> [What the exercise asks]
Gather all lines in the data that hold the string "Amino".

Start of Provided entries

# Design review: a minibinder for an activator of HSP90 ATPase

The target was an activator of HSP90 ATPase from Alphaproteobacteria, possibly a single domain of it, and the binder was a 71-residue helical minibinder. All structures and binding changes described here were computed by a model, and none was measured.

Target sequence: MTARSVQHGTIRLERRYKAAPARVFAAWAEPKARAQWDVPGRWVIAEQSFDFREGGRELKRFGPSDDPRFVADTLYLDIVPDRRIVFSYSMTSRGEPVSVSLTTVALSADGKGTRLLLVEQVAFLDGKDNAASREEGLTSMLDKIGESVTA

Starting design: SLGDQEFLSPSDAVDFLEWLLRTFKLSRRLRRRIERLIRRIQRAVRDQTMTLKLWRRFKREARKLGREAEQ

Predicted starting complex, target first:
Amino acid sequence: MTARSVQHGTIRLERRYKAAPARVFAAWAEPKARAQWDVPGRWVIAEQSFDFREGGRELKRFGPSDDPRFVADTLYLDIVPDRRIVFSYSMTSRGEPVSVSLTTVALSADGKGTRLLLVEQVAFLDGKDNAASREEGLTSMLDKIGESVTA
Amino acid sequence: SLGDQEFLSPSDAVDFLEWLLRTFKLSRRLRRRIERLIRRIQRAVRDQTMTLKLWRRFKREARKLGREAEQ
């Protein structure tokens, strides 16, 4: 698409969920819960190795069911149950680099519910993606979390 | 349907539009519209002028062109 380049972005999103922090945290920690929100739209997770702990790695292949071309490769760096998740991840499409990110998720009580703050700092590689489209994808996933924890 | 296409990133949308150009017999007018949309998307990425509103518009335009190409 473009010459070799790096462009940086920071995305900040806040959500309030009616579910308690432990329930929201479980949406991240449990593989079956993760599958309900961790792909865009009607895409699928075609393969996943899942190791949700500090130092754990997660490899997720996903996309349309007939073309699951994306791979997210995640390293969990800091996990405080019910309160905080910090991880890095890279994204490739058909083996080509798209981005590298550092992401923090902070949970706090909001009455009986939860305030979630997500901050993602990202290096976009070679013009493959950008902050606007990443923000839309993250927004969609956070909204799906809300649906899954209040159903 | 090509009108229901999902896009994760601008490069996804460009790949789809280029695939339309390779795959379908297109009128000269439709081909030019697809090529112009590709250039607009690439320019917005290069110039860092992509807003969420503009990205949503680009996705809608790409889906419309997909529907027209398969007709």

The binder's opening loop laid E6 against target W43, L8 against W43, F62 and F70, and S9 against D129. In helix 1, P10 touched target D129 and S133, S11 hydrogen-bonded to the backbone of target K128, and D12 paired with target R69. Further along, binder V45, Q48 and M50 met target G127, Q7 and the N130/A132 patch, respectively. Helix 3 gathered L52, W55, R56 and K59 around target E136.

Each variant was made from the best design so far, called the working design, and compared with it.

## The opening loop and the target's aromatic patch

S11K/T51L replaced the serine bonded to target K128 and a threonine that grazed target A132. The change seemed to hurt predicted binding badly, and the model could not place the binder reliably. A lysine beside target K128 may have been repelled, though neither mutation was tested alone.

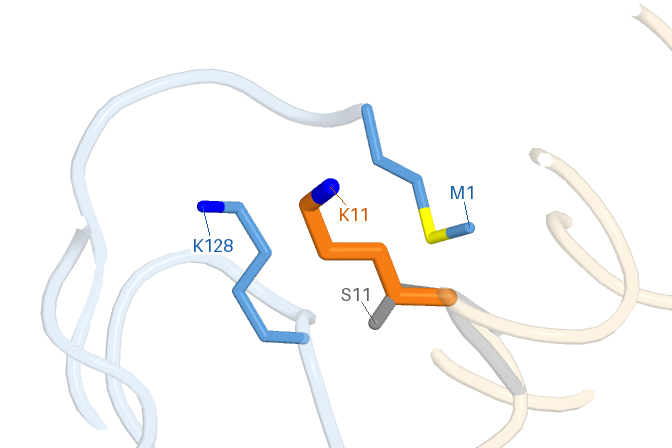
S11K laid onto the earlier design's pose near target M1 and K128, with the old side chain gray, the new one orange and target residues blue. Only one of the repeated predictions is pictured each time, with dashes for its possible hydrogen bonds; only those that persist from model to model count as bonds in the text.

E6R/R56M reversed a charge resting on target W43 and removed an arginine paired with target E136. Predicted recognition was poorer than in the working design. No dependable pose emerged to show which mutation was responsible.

End of Provided entries

> [Result for this task]
Amino acid sequence: MTARSVQHGTIRLERRYKAAPARVFAAWAEPKARAQWDVPGRWVIAEQSFDFREGGRELKRFGPSDDPRFVADTLYLDIVPDRRIVFSYSMTSRGEPVSVSLTTVALSADGKGTRLLLVEQVAFLDGKDNAASREEGLTSMLDKIGESVTA
Amino acid sequence: SLGDQEFLSPSDAVDFLEWLLRTFKLSRRLRRRIERLIRRIQRAVRDQTMTLKLWRRFKREARKLGREAEQ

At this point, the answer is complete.